Israeli right-wing officials engaged in similar incitement against Palestinian lawmakers in Israel. According to 7amleh, these attacks were part of a larger effort to delegitimize the national identity of Palestinian citizens of Israel, who make up a fifth of the state’s population, while undermining their growing political representation.

The primary target of officials’ incitement was the Joint List, the Palestinian-led multi-party alliance that constitutes the third-largest slate in the Knesset.

The List’s most targeted members included its chairman MK Ayman Odeh; MK Ahmad Tibi; MK Aida Touma-Suleiman; and MK Heba Yazbak (Yazbak was also the target of motions in the Knesset to disqualify her from running in the third election round this month, which the Supreme Court narrowly overturned).

Otzma Yehudit party chairman Itamar Ben Gvir speaks during the Central Elections Committee discussion of requests to disqualify Joint List party member Heba Yazbak from running in the Knesset Elections. January 29, 2020. (Yonatan Sindel/Flash90)
Otzma Yehudit party chairman Itamar Ben Gvir speaks during the Central Elections Committee discussion of requests to disqualify Joint List party member Heba Yazbak from running in the Knesset Elections. January 29, 2020. (Yonatan Sindel/Flash90)

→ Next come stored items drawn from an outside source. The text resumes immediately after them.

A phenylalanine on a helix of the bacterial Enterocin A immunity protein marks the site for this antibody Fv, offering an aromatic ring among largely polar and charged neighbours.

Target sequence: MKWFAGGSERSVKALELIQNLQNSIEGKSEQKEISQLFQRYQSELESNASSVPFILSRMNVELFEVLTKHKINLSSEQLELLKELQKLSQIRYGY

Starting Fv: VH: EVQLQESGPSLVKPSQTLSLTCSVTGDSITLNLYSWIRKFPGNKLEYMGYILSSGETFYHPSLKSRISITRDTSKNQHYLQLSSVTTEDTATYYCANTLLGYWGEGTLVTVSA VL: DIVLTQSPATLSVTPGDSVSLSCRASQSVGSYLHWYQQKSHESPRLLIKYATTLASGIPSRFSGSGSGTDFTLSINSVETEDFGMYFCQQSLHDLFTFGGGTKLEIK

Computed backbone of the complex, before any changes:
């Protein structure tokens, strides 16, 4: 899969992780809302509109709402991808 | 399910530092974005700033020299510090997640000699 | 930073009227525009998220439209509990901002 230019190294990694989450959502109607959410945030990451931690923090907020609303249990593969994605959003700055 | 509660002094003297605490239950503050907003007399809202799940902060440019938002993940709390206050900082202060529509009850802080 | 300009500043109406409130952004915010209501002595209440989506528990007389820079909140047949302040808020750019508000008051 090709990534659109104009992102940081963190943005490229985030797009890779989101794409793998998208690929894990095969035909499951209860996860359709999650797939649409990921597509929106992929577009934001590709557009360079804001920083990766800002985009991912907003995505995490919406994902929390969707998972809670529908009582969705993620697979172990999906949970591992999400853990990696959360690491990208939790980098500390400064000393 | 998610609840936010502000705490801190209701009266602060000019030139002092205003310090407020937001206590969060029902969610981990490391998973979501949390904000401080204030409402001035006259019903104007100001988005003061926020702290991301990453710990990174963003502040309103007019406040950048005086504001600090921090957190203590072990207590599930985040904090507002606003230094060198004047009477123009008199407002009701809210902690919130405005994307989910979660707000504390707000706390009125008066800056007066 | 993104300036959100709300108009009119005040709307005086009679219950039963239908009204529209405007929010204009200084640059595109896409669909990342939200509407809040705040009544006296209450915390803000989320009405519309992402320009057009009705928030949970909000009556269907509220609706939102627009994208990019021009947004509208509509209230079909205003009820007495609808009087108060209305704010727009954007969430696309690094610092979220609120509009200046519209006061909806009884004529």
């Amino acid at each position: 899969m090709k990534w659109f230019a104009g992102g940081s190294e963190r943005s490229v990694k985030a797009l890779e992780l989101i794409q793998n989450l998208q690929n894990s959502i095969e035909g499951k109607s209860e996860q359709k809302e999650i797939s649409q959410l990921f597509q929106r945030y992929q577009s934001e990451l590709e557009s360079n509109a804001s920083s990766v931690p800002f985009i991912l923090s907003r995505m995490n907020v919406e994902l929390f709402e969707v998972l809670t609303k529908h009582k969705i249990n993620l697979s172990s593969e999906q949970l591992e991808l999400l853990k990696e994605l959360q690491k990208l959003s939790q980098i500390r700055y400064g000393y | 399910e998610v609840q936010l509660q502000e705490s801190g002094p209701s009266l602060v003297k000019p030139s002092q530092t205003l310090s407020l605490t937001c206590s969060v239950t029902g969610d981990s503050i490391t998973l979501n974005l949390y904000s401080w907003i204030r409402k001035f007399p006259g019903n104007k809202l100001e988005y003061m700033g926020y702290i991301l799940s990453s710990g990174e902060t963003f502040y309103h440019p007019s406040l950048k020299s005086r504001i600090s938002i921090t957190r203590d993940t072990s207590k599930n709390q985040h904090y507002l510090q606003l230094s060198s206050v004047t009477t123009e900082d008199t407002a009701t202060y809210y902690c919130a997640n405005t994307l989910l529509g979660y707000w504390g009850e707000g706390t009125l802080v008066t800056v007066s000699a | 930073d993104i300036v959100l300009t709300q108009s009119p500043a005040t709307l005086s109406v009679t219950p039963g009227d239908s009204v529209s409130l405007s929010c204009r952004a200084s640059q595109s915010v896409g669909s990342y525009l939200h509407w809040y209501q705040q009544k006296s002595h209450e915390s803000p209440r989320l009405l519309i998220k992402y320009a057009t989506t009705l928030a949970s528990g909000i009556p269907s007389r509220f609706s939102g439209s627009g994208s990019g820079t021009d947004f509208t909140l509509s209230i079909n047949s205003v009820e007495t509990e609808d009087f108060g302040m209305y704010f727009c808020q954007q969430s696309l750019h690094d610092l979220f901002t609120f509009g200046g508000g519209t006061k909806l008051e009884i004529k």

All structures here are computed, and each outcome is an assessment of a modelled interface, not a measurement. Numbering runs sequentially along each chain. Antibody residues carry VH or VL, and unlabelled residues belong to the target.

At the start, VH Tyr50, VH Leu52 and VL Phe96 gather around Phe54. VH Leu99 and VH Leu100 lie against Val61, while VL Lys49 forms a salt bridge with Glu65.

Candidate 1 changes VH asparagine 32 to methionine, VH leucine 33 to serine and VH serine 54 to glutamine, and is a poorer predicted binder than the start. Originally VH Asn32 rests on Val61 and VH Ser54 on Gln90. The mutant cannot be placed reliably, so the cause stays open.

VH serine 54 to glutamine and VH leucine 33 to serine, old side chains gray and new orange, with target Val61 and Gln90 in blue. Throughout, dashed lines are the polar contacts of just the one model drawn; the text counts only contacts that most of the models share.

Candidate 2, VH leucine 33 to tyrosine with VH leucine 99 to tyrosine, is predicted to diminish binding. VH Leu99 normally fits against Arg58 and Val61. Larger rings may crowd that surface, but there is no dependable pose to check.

Unable to form a government for three consecutive elections, Netanyahu has tried to rally his supporters against the formation of what he describes as a “dangerous” minority government backed by the Joint List, accusing Palestinian lawmakers of supporting terror.

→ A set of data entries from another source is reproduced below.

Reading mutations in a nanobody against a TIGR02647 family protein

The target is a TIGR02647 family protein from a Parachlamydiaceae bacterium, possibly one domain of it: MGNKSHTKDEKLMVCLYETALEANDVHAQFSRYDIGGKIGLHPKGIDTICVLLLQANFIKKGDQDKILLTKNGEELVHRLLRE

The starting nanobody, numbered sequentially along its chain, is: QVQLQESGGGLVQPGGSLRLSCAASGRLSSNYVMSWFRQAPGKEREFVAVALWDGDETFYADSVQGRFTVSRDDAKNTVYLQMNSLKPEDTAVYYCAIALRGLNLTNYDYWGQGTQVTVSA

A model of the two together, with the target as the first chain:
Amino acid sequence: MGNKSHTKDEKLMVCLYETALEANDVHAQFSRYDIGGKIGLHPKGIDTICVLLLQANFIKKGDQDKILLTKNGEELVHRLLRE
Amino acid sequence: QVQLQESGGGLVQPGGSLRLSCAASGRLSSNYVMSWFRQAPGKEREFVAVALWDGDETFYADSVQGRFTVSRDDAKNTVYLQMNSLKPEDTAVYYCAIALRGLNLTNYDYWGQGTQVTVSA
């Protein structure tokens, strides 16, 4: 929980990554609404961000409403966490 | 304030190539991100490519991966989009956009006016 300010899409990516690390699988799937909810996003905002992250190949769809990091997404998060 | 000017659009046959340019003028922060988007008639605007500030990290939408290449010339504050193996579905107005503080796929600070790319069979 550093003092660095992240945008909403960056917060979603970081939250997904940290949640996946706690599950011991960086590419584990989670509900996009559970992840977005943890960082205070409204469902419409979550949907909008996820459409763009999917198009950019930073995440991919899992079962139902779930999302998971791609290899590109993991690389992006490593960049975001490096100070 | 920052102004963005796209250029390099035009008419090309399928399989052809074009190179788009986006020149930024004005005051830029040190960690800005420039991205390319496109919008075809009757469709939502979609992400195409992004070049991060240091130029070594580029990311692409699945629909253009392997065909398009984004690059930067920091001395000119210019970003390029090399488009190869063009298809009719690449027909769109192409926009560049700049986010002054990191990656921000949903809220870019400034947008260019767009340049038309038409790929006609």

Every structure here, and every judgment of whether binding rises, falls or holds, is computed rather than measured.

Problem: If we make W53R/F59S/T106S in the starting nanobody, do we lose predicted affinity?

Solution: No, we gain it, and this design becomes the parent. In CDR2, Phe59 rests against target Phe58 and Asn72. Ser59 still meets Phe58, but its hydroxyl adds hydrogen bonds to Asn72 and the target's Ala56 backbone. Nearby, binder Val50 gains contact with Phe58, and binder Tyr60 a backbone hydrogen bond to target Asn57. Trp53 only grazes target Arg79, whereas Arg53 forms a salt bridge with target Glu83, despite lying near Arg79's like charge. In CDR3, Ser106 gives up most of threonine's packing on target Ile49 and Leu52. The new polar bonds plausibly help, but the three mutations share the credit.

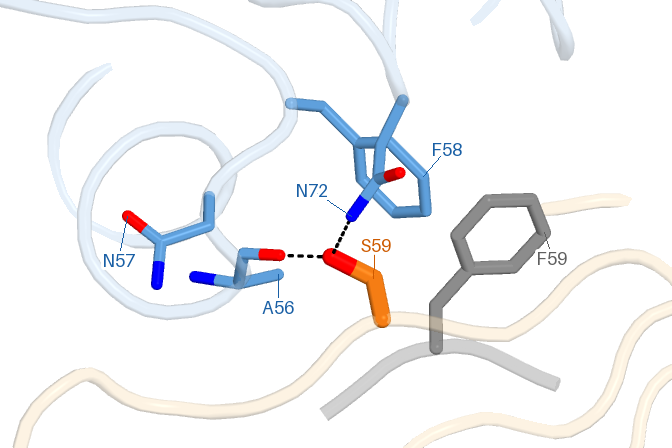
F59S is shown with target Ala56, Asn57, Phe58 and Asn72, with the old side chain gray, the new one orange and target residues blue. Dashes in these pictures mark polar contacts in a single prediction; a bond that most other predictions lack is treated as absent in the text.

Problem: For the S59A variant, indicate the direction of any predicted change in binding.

The Joint List released a statement in November condemning Netanyahu’s “wild incitement,” which they accused of inspiring “dozens of death threats” against MK Odeh and forcing him to request additional personal security from the Knesset Guard.

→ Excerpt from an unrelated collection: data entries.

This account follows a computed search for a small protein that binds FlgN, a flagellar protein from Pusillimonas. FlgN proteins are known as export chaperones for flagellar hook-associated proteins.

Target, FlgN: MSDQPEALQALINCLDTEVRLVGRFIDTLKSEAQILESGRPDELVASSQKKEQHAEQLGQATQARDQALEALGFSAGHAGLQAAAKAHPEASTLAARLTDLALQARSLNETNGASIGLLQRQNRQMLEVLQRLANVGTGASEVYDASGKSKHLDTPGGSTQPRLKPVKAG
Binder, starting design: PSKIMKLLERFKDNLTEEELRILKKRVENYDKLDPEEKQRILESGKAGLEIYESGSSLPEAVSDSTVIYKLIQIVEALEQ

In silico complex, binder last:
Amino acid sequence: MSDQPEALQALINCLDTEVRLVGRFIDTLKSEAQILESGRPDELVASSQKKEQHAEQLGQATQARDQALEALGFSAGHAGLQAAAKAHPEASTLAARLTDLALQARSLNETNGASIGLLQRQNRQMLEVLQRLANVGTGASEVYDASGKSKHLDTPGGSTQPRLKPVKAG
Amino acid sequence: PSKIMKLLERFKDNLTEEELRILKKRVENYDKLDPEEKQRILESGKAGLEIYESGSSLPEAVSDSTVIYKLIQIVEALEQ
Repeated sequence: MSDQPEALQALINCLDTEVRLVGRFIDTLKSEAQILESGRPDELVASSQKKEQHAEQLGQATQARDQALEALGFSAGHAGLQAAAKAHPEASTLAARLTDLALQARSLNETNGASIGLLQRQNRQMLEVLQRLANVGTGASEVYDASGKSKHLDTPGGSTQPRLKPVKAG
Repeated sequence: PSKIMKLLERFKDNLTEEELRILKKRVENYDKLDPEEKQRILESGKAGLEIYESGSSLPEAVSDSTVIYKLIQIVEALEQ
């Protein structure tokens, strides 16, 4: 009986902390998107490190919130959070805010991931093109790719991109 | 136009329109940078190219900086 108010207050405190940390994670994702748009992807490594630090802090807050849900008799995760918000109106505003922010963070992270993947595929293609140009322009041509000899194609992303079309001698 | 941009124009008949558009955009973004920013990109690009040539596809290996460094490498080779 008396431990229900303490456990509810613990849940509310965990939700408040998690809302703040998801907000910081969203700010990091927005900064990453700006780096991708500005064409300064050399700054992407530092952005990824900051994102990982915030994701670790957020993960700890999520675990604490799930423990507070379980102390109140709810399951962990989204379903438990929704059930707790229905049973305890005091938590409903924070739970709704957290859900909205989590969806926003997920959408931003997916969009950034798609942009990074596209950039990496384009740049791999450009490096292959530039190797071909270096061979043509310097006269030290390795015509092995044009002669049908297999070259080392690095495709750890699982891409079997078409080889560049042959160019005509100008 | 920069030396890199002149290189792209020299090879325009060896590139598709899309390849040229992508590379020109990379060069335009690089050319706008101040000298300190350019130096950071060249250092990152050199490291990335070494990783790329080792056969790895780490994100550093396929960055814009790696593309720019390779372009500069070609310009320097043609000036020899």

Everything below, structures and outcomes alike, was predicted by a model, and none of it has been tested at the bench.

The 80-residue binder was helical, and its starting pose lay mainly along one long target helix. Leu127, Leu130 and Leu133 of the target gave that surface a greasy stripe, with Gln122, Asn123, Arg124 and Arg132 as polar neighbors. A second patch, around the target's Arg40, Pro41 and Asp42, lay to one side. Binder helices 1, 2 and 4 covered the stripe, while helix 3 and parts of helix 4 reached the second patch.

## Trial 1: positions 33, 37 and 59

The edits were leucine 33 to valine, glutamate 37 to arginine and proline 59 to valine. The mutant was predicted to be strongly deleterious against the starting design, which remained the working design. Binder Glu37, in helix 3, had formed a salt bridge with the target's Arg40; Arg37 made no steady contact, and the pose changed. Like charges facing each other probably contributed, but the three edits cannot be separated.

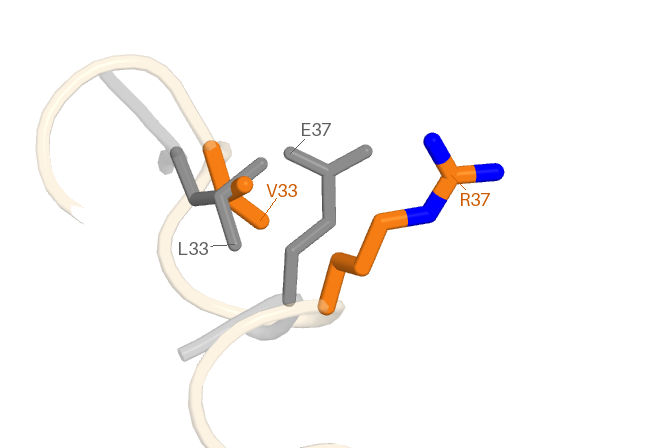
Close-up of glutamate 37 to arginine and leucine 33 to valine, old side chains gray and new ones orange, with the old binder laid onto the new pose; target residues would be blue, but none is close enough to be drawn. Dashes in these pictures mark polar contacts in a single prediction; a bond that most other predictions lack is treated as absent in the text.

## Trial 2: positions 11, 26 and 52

Two months earlier, Facebook suspended the Messenger chatbot of Netanyahu’s official page after users visiting the page were sent messages warning of a left-wing government comprised of “Arabs who want to destroy us all – women, children, and men – and allow a nuclear Iran that will kill us.”

Carmel tells +972 that government figures are also directing incitement across a network of unofficial social media accounts, all of which are engaging in a “coordinated effort to spread hatred online.”

“On the one hand you have the official pages of the parties and politicians, but there are also non-state actors. They are both bots and real people, and they are paid for by the parties,” she adds.

Since the chatbot incident, Carmel says Facebook has changed its engagement strategy for the better, with a new focus on incorporating local actors and perspectives into company policies. But such coordination is still in its early stages.

“Combating online incitement against Palestinians takes a lot of oversight from civil society organizations, digital activists, security researchers, as well as major and minor tech firms,” says Carmel. Social media giants therefore still have a long way to go in addressing the “ongoing smear campaign against Palestinians and the Palestinian cause.”